Cost Segregation Calculator

A cost segregation calculator for bonus depreciation is a tool that helps businesses calculate the accelerated depreciation deduction they can take on eligible assets.
Here is a practical example of what a cost segregation calculator may look like:
Let’s say that you’re a real estate investor who has just purchased a new commercial property for $500,000. You want to take advantage of the bonus depreciation tax deduction to reduce your tax bill. The IRS allows you to take a 100% bonus depreciation deduction on qualified property that you placed in service after September 27, 2017, and before January 1, 2023.

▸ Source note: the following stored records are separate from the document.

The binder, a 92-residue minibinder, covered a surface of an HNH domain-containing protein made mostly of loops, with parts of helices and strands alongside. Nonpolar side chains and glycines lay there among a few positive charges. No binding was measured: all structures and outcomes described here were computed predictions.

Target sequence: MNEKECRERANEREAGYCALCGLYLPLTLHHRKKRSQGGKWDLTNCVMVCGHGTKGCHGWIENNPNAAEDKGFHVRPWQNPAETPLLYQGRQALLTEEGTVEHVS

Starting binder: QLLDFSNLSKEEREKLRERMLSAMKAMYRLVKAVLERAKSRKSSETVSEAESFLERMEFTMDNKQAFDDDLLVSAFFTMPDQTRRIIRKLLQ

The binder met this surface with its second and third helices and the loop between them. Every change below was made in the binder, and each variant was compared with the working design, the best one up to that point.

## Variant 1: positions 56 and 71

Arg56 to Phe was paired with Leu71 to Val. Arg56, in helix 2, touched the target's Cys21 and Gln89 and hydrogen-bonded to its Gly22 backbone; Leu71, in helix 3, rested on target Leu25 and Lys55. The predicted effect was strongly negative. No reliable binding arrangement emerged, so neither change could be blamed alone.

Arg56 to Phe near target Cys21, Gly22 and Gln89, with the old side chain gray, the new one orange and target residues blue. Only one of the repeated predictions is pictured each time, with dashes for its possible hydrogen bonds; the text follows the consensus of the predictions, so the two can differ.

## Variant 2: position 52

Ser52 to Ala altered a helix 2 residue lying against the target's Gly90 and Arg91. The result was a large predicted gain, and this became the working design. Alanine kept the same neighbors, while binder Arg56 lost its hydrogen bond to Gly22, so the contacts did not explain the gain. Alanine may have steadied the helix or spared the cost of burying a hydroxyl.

To calculate your bonus depreciation deduction, you would use a cost segregation calculator. Here’s how it works:
- Enter the cost of the commercial property: $500,000
- Select the tax year: 2022
- Select the type of property
- Select the depreciation method: MACRS (Modified Accelerated Cost Recovery System)
- Click “Calculate”
The cost segregation calculator would then show you the bonus depreciation deduction you can claim on your tax return. In this example, you would be able to claim a 100% bonus depreciation deduction of assets labeled as “land improvements” and “personal property”.

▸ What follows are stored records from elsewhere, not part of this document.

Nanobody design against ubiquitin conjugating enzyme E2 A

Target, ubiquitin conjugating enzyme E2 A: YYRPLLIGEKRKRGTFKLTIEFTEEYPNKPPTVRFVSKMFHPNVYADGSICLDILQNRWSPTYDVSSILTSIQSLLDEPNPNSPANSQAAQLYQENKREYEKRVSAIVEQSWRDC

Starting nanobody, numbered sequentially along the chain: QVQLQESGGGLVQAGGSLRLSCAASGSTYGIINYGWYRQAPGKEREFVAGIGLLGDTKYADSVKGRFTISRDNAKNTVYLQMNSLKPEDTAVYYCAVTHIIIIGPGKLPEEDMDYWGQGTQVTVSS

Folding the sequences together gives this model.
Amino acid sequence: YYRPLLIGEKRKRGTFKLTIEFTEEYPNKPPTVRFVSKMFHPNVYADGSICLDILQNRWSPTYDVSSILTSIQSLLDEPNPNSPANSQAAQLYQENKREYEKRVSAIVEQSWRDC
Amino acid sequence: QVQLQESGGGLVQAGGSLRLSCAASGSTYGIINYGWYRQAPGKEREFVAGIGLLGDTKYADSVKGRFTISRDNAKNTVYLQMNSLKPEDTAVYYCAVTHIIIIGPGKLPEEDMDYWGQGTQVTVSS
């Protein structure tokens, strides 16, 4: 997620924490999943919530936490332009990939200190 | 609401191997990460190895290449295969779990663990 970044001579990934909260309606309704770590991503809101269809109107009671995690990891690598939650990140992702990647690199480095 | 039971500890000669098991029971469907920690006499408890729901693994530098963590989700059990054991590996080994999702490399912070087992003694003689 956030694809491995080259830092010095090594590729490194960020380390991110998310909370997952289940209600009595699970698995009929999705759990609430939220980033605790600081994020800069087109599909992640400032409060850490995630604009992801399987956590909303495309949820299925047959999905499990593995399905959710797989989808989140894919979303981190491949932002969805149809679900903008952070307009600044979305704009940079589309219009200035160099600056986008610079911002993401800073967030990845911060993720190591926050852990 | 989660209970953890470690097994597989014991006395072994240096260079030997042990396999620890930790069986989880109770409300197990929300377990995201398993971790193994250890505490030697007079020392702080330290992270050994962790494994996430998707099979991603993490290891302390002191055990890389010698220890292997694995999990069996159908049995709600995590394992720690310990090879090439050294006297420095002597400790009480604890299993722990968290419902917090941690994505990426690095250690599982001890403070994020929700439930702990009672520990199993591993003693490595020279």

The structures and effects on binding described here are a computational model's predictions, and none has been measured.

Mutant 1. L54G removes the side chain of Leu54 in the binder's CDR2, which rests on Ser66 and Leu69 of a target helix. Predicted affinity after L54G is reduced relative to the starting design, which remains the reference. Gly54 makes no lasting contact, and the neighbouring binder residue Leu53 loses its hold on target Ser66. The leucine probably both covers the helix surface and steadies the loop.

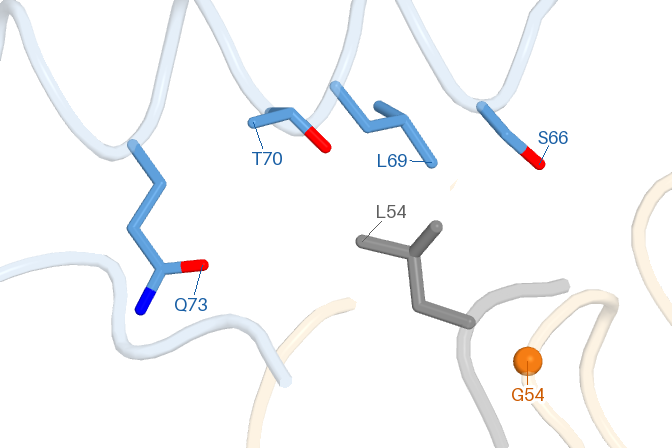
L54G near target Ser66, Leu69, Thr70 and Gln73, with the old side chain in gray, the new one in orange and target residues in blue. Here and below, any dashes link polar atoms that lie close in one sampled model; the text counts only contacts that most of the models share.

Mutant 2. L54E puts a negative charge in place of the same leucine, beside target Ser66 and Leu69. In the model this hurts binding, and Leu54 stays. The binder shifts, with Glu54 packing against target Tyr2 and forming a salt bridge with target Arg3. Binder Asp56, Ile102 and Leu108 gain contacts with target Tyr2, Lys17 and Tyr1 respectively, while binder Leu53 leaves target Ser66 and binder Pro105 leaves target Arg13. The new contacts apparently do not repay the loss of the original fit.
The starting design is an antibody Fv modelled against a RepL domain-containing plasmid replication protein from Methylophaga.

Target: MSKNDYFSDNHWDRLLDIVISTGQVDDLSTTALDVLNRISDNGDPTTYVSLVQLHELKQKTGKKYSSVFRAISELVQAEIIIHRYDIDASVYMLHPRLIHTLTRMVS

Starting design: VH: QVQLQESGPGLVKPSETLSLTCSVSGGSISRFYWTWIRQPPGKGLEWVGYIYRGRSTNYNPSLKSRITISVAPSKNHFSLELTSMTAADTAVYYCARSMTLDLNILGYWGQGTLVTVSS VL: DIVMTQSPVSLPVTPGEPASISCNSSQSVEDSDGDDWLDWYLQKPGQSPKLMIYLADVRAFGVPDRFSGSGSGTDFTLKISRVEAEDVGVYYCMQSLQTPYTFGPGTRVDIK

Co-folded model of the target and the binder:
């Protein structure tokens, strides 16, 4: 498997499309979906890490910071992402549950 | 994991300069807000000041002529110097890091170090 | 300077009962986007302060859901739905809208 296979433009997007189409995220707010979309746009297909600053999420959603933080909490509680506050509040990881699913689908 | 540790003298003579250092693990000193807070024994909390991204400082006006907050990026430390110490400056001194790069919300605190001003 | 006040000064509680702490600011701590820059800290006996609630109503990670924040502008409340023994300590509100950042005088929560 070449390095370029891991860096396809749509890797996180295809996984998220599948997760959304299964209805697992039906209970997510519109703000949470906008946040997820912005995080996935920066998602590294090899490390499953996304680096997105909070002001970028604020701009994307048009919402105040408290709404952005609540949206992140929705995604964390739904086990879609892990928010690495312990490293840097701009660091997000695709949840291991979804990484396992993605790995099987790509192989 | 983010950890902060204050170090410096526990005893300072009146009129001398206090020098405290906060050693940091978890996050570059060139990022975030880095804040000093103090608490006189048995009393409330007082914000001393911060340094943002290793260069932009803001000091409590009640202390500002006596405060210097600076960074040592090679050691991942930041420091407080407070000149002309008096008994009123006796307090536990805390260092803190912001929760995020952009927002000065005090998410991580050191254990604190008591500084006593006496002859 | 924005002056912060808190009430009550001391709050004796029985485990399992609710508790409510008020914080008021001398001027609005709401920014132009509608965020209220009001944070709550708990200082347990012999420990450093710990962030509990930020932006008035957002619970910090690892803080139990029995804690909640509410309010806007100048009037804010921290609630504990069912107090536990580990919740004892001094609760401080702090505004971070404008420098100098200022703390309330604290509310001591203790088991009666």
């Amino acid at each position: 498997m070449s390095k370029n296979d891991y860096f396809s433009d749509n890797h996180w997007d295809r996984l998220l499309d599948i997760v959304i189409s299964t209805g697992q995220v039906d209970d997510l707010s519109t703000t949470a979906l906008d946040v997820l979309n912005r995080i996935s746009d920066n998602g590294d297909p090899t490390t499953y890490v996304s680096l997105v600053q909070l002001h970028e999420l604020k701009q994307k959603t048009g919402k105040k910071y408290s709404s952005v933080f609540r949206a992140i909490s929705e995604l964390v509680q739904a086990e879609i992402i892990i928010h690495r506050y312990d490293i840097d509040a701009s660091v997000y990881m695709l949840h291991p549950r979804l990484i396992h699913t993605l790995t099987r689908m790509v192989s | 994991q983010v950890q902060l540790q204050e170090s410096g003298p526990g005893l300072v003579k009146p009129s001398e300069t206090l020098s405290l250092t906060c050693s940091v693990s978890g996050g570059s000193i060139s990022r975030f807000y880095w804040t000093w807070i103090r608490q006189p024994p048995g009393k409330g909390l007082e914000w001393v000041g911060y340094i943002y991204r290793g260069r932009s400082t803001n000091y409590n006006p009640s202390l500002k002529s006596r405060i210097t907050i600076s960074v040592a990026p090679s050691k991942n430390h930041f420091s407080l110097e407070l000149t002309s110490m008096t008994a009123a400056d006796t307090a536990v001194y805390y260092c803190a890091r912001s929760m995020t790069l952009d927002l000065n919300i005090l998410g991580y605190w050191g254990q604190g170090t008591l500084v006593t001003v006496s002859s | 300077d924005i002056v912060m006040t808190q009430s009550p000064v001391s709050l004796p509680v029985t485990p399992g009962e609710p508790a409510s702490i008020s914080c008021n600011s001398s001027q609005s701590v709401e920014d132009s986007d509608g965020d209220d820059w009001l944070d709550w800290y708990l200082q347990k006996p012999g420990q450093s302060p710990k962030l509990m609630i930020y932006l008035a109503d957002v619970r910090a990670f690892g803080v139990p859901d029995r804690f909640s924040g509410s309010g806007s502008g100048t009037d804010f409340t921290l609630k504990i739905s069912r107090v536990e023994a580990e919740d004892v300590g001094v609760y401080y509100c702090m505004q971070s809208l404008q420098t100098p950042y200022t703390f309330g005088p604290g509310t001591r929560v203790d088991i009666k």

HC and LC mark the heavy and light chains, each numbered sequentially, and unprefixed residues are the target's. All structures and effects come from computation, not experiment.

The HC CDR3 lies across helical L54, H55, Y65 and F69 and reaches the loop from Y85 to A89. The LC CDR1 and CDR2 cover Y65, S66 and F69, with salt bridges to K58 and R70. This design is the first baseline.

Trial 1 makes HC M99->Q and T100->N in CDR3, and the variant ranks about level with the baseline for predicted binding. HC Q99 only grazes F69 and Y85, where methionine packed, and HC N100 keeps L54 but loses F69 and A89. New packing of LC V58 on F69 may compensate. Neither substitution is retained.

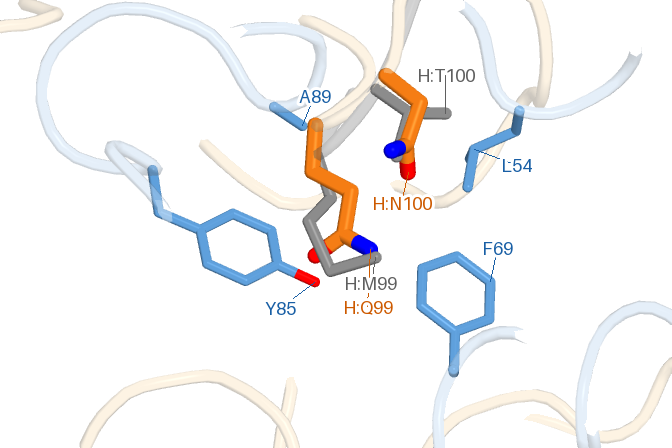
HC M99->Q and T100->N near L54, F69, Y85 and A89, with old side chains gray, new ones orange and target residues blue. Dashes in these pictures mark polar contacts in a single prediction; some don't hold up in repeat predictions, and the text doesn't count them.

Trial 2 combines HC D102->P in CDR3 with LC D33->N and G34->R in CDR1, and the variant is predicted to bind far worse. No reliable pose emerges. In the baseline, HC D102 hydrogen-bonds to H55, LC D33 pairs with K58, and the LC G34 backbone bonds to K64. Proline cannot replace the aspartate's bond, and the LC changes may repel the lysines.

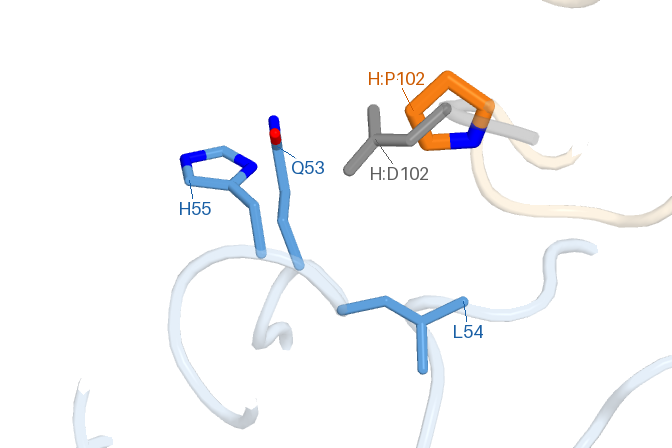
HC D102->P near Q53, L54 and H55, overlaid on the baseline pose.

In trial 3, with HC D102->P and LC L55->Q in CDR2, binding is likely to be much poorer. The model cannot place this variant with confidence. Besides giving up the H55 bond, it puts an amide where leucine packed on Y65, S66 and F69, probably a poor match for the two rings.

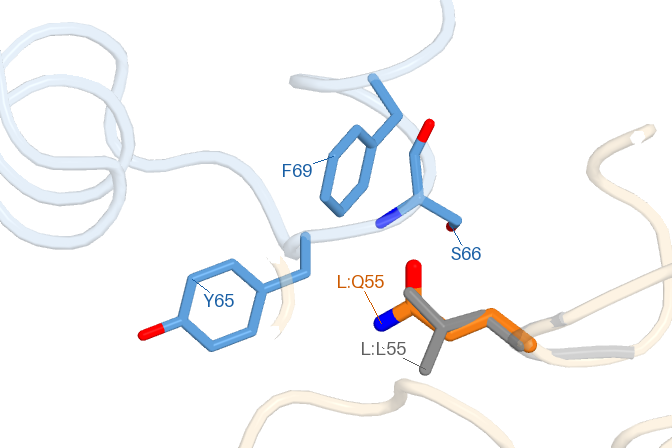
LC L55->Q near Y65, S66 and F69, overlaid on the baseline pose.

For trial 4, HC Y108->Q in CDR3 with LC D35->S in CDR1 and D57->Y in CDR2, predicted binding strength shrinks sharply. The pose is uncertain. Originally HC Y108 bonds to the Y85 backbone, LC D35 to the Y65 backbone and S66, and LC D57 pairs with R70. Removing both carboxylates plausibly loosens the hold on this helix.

It’s important to note that the bonus depreciation deduction can only be claimed in the year that the property is placed in service, so it’s crucial to take advantage of this deduction before it expires.
Best Cost Segregation Companies

If you would like to take advantage of bonus depreciation for a rental property, you will want to hire a reputable cost segregation company. The best cost segregation company is Madison Specs. They are cost segregation experts and that is their primary focus. Yonah Weiss is a Business Director for Madison Specs and a thought leader for the company helping thousands of real estate investors take advantage of tax benefits on rental properties.

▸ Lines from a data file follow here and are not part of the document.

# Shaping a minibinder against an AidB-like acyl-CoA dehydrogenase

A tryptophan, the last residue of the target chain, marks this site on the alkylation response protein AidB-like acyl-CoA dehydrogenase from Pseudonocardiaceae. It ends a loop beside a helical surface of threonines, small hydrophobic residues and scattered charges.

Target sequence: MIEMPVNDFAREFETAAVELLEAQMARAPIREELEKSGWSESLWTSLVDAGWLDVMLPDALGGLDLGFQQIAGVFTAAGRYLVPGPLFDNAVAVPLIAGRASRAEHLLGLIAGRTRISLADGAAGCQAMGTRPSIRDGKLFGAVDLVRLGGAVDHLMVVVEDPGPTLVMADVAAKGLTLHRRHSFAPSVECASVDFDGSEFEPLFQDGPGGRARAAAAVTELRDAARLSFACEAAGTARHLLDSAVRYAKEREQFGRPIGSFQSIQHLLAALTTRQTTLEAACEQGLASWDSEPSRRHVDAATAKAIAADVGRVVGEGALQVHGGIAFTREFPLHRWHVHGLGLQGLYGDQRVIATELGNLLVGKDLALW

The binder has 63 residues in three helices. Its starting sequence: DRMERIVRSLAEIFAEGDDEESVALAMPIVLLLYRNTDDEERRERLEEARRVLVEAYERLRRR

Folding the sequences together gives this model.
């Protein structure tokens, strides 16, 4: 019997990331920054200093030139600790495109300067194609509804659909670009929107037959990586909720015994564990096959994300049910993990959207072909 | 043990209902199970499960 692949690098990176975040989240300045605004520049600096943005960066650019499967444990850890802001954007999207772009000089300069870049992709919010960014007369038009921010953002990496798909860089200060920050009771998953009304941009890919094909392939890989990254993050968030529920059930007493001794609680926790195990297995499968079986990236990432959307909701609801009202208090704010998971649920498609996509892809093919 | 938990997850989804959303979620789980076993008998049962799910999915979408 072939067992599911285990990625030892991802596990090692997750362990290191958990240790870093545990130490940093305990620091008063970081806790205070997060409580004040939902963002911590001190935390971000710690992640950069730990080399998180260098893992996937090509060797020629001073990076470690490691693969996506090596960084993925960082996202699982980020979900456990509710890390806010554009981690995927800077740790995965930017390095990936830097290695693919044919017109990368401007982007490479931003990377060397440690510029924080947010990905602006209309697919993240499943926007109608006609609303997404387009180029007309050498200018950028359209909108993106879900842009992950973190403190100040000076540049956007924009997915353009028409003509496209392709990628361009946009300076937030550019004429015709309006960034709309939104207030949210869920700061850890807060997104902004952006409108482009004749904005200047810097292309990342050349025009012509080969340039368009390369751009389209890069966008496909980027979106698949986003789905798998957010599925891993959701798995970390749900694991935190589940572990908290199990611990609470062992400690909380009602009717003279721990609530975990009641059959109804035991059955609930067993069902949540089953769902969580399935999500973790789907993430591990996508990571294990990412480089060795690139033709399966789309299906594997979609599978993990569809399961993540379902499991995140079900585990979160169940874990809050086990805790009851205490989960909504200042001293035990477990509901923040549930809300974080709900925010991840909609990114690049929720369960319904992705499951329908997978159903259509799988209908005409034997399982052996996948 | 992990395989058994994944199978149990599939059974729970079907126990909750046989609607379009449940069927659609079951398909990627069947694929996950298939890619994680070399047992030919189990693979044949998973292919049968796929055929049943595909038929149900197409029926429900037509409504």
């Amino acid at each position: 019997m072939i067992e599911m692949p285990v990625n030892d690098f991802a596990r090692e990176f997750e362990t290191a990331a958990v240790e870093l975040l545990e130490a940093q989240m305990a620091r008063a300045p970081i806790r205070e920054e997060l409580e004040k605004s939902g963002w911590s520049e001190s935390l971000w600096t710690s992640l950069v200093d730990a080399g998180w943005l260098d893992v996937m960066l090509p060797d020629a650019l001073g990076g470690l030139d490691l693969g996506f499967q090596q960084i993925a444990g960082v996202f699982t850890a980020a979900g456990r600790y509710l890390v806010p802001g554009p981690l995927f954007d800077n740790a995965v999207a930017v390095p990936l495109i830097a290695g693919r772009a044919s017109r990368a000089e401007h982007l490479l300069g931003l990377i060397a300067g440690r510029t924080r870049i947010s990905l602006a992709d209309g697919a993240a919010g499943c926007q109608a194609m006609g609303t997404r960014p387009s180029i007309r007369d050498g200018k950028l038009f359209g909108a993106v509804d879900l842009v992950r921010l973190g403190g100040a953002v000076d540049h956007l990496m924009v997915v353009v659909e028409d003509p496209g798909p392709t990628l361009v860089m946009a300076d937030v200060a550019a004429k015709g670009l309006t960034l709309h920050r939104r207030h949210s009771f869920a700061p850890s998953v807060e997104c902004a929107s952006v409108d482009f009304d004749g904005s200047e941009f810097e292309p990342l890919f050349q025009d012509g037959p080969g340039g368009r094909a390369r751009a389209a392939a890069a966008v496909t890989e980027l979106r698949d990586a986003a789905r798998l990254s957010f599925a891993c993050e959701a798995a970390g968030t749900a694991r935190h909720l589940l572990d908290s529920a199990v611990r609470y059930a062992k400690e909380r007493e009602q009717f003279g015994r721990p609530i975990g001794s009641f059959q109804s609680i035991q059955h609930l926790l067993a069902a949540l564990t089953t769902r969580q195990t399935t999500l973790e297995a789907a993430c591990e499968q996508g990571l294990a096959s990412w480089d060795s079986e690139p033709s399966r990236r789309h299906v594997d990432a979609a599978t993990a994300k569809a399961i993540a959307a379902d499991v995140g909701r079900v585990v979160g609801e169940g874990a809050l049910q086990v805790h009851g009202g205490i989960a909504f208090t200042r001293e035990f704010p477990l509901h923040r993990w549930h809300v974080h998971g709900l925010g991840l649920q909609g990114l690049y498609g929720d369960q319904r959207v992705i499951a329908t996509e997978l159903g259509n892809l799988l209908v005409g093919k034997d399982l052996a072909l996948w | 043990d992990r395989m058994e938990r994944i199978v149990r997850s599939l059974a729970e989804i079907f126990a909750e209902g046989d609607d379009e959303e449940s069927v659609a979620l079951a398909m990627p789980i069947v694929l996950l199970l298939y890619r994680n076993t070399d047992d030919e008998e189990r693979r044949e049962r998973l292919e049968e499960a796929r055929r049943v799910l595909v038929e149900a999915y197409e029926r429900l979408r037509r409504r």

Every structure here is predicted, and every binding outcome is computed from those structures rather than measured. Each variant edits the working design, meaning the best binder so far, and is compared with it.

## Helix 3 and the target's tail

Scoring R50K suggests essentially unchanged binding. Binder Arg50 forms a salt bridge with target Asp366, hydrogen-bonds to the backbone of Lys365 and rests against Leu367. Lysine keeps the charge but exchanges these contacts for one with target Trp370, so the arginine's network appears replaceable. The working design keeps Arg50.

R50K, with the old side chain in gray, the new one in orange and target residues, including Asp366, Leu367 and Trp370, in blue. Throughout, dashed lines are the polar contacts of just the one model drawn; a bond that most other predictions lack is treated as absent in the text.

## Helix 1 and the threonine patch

In addition to being a cost segregation study expert, Yonah Weiss hosts a podcast, “Weiss Advice”, where he interviews real estate experts who share their stories. “I’m very blessed to have an amazing network. They say your network is your net worth, and it’s true.” – Yonah Weiss
There are certainly other cost segregation companies and tax professionals out there. Many CPA’s are familiar with accelerated deprecation and can help you with a cost seg study as well. However, if you are looking for the best cost segregation company, we recommend Madison Specs.
Final Thoughts
Cost segregation and bonus depreciation can provide significant tax benefits to businesses and commercial property owners. By properly identifying and classifying assets, it’s possible to accelerate depreciation deductions, reduce tax liabilities, and improve cash flow.
However, it is important to consider working with qualified professionals and follow IRS guidelines to ensure compliance and avoid any potential penalties or audits.
With the right strategy and implementation, getting a cost segregation study for accelerated depreciation can be a powerful tool for maximizing tax savings and optimizing financial performance.